From the entries below, please output exactly the lines starting at the one containing "Valine in place of Gly53, with target Arg26." and ending at the one containing "Gly105 in CDR3", both included.

+ + + + +

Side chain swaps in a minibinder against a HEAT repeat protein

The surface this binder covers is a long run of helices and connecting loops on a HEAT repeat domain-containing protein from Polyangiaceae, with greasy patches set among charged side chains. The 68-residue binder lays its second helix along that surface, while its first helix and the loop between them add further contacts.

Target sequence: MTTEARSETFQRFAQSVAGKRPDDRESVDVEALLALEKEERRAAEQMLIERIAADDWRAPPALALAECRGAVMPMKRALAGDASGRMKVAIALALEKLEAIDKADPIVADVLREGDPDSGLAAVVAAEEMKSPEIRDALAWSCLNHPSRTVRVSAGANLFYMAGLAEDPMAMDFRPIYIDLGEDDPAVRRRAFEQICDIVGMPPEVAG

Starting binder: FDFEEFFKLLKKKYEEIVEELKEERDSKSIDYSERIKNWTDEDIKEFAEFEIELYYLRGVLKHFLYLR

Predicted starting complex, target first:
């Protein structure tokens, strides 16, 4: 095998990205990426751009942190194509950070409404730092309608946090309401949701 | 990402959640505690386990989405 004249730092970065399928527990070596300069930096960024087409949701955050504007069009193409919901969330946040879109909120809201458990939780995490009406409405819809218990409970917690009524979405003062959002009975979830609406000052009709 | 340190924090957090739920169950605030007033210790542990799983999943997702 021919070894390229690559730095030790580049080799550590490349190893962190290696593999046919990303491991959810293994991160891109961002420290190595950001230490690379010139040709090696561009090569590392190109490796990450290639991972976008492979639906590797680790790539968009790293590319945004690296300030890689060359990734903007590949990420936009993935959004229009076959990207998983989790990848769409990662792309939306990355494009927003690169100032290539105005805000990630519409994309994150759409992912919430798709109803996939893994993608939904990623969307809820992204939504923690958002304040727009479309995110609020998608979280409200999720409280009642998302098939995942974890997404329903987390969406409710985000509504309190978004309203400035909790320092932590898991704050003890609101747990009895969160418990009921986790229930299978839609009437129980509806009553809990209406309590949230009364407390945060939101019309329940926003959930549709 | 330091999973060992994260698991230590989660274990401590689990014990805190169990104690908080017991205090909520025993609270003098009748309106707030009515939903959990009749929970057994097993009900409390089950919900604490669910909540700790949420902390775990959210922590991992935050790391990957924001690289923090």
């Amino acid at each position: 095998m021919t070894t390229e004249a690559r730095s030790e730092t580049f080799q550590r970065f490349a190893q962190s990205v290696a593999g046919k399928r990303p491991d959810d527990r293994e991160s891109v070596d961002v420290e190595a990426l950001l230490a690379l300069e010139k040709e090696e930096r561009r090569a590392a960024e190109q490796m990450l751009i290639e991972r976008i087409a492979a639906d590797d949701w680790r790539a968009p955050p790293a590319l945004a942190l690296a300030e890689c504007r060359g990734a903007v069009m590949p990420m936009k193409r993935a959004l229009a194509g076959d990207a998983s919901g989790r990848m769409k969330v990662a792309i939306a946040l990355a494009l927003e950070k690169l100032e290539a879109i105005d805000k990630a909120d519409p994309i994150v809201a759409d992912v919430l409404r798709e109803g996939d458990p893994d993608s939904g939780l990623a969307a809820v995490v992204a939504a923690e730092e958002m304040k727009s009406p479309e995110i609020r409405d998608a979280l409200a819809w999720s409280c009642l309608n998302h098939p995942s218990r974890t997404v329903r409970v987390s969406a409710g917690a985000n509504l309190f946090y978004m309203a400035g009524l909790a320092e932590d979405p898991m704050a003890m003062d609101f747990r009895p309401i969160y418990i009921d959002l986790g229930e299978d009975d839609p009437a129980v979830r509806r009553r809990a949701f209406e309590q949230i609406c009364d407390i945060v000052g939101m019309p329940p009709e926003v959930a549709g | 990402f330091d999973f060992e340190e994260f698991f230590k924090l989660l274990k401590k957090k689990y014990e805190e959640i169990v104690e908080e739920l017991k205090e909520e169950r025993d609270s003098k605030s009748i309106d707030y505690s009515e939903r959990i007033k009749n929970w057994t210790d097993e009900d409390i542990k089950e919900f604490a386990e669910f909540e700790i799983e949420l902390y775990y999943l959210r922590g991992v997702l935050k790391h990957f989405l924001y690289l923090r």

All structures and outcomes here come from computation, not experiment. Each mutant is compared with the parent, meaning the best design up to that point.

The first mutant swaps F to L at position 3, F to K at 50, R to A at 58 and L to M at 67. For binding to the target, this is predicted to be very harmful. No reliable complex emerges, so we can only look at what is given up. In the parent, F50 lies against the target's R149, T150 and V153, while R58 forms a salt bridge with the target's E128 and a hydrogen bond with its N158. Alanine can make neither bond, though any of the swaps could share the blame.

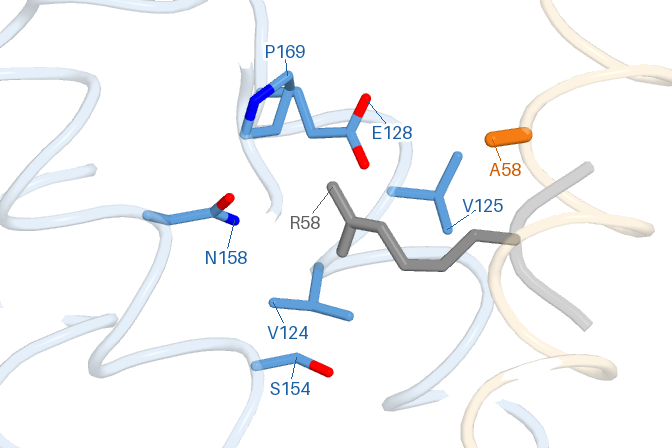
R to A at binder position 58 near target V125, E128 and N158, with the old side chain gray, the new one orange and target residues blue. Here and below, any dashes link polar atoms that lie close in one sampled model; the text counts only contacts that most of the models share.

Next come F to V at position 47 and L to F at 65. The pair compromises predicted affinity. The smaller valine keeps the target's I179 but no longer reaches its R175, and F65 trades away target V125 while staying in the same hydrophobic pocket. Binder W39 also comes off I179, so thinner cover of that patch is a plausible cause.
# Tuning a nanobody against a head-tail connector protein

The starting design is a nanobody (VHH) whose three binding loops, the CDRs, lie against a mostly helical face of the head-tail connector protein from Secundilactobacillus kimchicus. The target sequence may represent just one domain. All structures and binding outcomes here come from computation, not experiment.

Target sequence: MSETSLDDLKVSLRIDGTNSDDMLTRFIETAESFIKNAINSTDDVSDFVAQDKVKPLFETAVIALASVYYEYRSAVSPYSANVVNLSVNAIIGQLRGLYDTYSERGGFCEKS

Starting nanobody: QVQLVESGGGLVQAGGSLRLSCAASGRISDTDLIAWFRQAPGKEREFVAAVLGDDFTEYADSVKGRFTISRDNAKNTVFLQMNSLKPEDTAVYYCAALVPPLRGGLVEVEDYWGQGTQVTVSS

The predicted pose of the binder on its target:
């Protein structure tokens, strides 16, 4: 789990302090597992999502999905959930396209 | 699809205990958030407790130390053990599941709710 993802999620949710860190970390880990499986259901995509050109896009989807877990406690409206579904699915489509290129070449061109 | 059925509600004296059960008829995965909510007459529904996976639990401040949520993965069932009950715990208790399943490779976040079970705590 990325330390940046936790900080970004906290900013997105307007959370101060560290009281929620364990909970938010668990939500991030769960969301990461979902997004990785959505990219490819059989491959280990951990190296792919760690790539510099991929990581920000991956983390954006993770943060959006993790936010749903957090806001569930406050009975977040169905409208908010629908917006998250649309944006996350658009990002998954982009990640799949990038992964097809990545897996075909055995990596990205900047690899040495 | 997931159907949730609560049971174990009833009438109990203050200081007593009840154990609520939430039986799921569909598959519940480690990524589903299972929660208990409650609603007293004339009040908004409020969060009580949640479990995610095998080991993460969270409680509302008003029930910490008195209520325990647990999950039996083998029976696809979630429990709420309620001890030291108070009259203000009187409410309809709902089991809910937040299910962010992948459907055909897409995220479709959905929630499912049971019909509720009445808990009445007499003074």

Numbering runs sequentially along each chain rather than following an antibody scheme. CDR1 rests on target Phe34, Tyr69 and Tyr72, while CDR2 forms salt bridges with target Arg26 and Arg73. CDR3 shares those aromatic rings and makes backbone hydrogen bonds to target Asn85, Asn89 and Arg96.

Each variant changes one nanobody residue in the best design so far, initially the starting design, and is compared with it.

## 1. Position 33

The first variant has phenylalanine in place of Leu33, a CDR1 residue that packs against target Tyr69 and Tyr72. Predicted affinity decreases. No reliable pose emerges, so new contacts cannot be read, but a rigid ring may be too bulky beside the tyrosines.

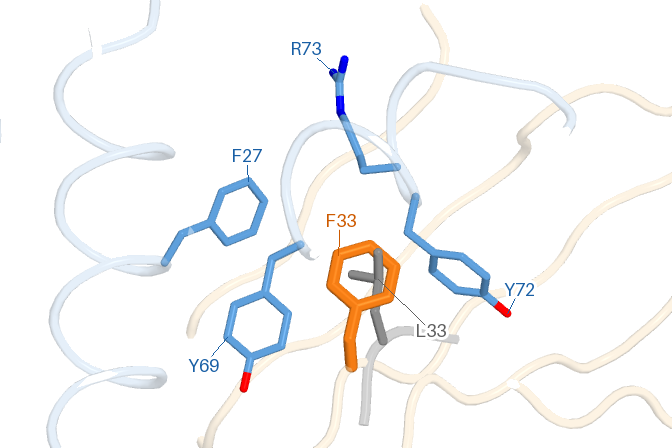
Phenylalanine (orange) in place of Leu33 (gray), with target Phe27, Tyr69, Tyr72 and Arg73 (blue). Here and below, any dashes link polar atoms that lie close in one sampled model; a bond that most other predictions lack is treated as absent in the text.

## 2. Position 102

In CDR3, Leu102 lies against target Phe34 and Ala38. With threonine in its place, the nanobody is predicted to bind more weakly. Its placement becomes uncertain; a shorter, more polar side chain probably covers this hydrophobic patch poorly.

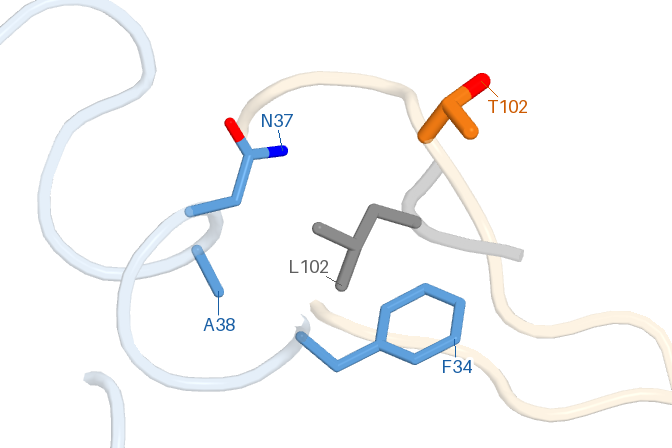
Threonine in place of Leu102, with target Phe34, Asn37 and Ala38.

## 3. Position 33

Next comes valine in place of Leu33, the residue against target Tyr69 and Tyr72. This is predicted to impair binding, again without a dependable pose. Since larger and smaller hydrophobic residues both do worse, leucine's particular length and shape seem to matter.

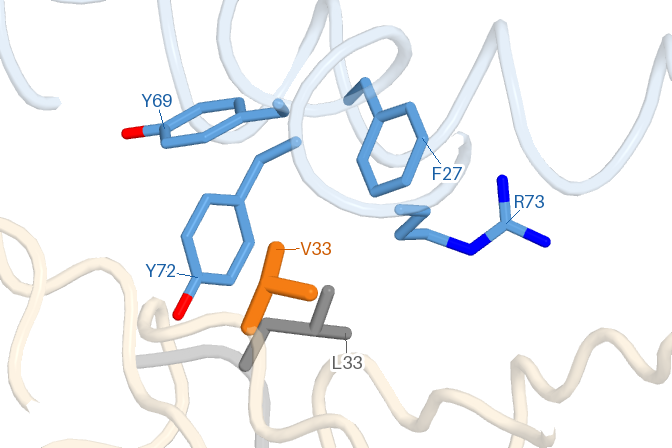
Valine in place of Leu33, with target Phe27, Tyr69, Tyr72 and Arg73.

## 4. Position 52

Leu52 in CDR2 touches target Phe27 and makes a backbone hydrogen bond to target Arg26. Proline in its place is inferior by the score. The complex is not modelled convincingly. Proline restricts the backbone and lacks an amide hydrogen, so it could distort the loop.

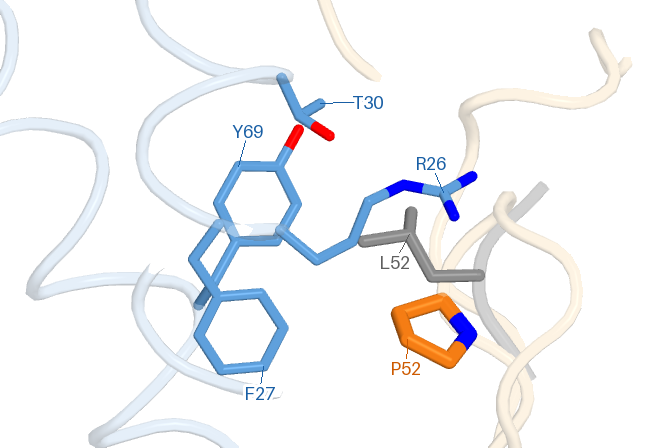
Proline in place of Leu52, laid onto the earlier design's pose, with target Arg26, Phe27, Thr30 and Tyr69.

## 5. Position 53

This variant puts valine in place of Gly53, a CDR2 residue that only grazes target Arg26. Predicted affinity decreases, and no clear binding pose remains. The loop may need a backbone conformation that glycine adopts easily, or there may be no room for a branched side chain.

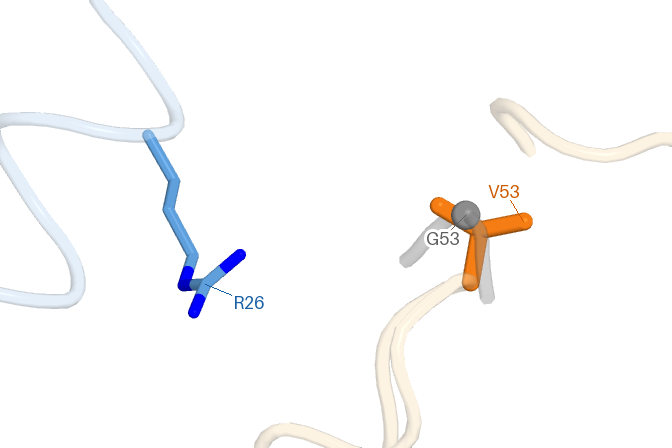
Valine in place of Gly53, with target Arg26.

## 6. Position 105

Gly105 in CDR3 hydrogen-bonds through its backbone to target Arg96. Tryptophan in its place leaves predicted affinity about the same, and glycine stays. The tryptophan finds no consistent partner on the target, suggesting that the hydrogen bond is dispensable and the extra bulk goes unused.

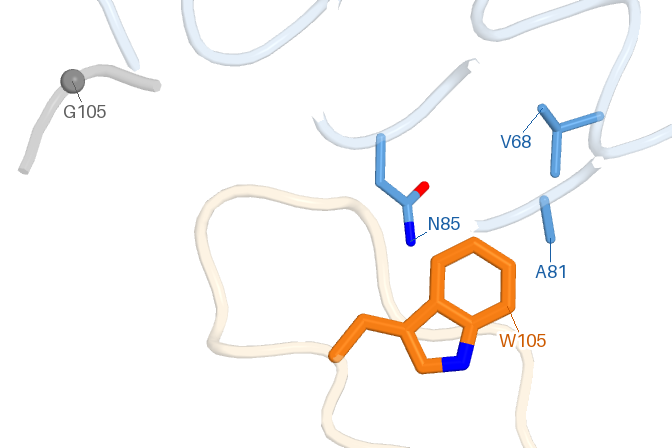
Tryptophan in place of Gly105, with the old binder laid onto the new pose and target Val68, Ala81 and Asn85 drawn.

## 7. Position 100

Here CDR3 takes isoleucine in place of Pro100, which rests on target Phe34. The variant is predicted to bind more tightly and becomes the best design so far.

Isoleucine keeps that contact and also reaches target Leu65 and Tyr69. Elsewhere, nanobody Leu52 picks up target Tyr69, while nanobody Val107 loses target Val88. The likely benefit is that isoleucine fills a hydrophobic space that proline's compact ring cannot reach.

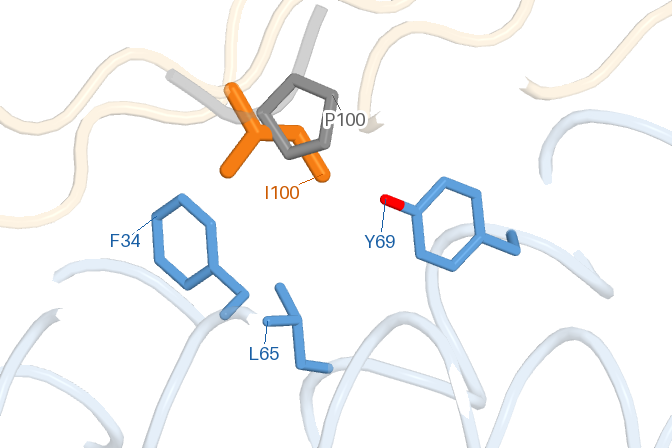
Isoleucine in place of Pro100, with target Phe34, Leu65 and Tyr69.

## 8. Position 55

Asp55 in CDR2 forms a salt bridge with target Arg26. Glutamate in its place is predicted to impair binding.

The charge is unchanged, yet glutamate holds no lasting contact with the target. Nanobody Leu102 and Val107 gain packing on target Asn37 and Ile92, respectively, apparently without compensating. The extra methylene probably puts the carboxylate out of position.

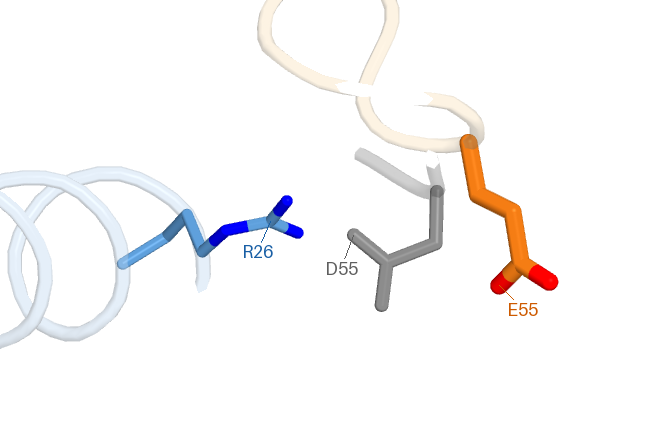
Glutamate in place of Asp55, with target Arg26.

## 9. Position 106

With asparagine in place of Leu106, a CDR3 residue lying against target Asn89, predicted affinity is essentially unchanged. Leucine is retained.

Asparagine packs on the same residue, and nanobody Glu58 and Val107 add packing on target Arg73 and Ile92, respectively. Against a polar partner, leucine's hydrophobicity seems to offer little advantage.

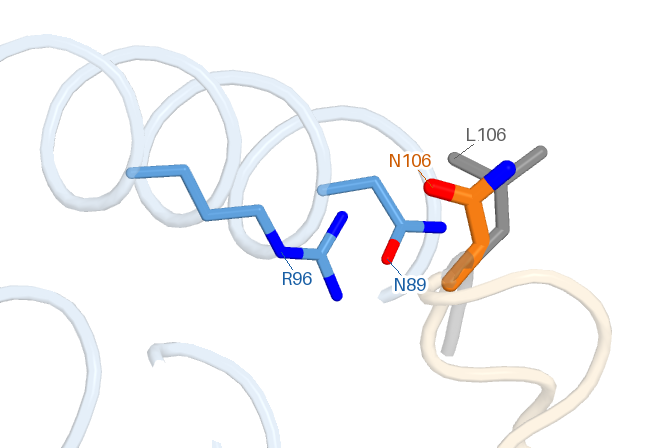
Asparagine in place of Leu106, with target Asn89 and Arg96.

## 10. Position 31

+ + + + +

Written response =>
Valine in place of Gly53, with target Arg26.

## 6. Position 105

Gly105 in CDR3 hydrogen-bonds through its backbone to target Arg96. Tryptophan in its place leaves predicted affinity about the same, and glycine stays. The tryptophan finds no consistent partner on the target, suggesting that the hydrogen bond is dispensable and the extra bulk goes unused.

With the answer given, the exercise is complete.